Por alguma razão, ou várias, o Dia Internacional da Mulher foi comemorado no mundo com uma dosagem especial de militância. Se houver um motivo que possa explicar a multiplicidade de manifestações em grandes cidades globais, este terá sido a vitória de Donald Trump nas eleições americanas, depois de uma campanha nunca vista, em que ele desfiou um longo repertório de machismo, misoginia e sexismo. Semeou revolta e veio a reação.
No Brasil, a data serviu para que fossem relembradas características de uma sociedade marcada não apenas por disparidades de renda e de qualidade de vida, mas entre gêneros. O país urbanizou-se em alta velocidade, a partir da segunda metade do século passado, enquanto acelerava a industrialização. Mas não se exorcizaram, como seria saudável, preconceitos e barreiras na sociedade contra a mulher — no mercado de trabalho, na universidade, na divisão de tarefas familiares.
O direito ao voto feminino foi conquistado no Brasil em 1932, 12 anos depois de nos EUA. A solidez e continuidade da democracia americana ajudam na participação de todo cidadão, independentemente de gênero. Já os surtos de autoritarismo no Brasil prejudicaram todos. Porém, mais a mulher, neste aspecto, porque esses regimes atravancaram em certa medida o processo de avanço nos costumes. O fato de o Brasil ter sido governado por uma mulher se deveu mais a uma particularidade da conjuntura política — haver um líder, Lula, capaz de eleger qualquer um como sucessor. Dilma foi um ponto fora da curva.
Cresce, porém, a consciência da necessidade da abertura de novos espaços para as mulheres, mais da metade dos brasileiros, e de sua defesa, elas que são vítimas de inominável violência. Num carnaval especialmente violento, mulheres foram alvo especial de agressões: houve, segundo a PM, uma ocorrência a cada quatro minutos; 1.160 registros de ataques físicos, e 160, sexuais. Numa relação de 83 países, o Brasil é o quinto com a mais alta taxa de homicídios de mulheres (4,8 por cada grupo de 100 mil). Os indicadores são preocupantes. Há, no entanto, frentes em que direitos das mulheres têm sido fortalecidos. Um improvável terreno em que isso acontece é o Supremo Tribunal Federal, presidido desde o fim do ano passado pela ministra Cármen Lúcia, e que tem a companhia na Corte de Rosa Weber. O STF tem sido sensível à situação da mulher em momentos de extrema dificuldade: ao permitir, por exemplo, o aborto de feto anencefálico (que nasce sem cérebro), uma postura avançada que deve se repetir em julgamentos de casos semelhantes.
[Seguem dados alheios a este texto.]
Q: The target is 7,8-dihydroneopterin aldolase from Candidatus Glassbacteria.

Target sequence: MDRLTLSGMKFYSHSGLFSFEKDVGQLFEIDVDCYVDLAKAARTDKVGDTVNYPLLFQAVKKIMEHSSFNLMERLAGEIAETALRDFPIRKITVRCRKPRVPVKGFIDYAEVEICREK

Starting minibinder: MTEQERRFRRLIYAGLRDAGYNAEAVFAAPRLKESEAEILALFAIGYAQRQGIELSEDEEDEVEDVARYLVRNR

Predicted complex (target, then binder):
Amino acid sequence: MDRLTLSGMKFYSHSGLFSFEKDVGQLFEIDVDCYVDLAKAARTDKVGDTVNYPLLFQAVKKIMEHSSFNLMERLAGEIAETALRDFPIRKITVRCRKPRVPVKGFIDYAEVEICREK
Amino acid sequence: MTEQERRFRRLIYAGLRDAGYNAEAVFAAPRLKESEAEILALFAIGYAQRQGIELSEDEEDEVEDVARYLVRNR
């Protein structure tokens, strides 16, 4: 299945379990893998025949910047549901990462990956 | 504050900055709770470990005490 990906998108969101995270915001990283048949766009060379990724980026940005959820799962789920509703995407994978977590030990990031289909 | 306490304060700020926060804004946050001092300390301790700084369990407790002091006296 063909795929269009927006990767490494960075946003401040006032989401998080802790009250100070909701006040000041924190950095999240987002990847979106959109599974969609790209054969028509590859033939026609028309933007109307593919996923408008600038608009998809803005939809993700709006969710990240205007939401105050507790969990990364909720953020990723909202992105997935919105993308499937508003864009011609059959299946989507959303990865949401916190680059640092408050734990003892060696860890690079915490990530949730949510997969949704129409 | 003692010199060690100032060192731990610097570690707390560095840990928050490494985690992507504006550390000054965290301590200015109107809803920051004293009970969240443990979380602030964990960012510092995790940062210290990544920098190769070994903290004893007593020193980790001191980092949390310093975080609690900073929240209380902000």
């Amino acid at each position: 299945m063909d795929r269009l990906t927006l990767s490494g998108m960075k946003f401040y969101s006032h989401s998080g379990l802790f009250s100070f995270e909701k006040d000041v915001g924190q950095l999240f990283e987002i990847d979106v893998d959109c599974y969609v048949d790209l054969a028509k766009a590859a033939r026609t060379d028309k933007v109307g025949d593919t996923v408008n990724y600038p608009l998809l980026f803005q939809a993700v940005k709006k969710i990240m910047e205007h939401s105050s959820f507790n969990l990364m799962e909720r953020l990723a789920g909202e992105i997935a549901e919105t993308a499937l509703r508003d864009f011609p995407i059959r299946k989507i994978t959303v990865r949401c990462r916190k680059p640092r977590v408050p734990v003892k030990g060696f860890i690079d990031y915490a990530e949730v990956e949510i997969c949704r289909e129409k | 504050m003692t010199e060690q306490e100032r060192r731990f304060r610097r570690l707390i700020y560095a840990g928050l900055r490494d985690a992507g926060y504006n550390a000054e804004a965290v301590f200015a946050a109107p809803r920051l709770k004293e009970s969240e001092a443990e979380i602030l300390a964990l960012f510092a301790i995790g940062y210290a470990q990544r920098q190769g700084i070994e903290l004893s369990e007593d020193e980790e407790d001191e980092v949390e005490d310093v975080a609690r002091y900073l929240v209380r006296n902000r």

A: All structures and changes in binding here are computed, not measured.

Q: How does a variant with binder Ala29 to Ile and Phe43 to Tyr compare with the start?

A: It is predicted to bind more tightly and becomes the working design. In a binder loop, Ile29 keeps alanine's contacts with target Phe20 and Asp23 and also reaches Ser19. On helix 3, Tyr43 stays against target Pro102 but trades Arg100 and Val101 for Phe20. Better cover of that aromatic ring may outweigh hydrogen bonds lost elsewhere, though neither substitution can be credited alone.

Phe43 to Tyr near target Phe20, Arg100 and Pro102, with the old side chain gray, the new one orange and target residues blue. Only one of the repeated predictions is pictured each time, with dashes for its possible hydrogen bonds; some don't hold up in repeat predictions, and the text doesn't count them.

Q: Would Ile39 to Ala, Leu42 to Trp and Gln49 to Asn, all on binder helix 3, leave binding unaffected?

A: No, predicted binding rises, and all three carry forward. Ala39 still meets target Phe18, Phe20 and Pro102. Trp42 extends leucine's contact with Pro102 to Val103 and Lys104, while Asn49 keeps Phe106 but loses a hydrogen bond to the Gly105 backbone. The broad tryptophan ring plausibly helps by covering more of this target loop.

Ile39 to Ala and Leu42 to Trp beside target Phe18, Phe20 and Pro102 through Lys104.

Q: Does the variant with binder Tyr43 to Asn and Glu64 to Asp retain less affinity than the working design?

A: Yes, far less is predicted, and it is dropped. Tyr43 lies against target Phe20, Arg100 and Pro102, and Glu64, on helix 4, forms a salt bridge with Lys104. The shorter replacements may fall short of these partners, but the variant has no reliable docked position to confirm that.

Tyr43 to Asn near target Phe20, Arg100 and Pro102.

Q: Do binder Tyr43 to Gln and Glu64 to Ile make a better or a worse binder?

Resta, porém, a grande barreira existente no Congresso e suas bancadas conservadoras, a fim de que se abram novos espaços institucionais para a mulher. O começo de todo progresso, no entanto, e não só nesta questão de gêneros, passa por uma urgente melhoria do ensino básico, para permitir que meninas e meninos consigam emancipar-se por meio da qualificação.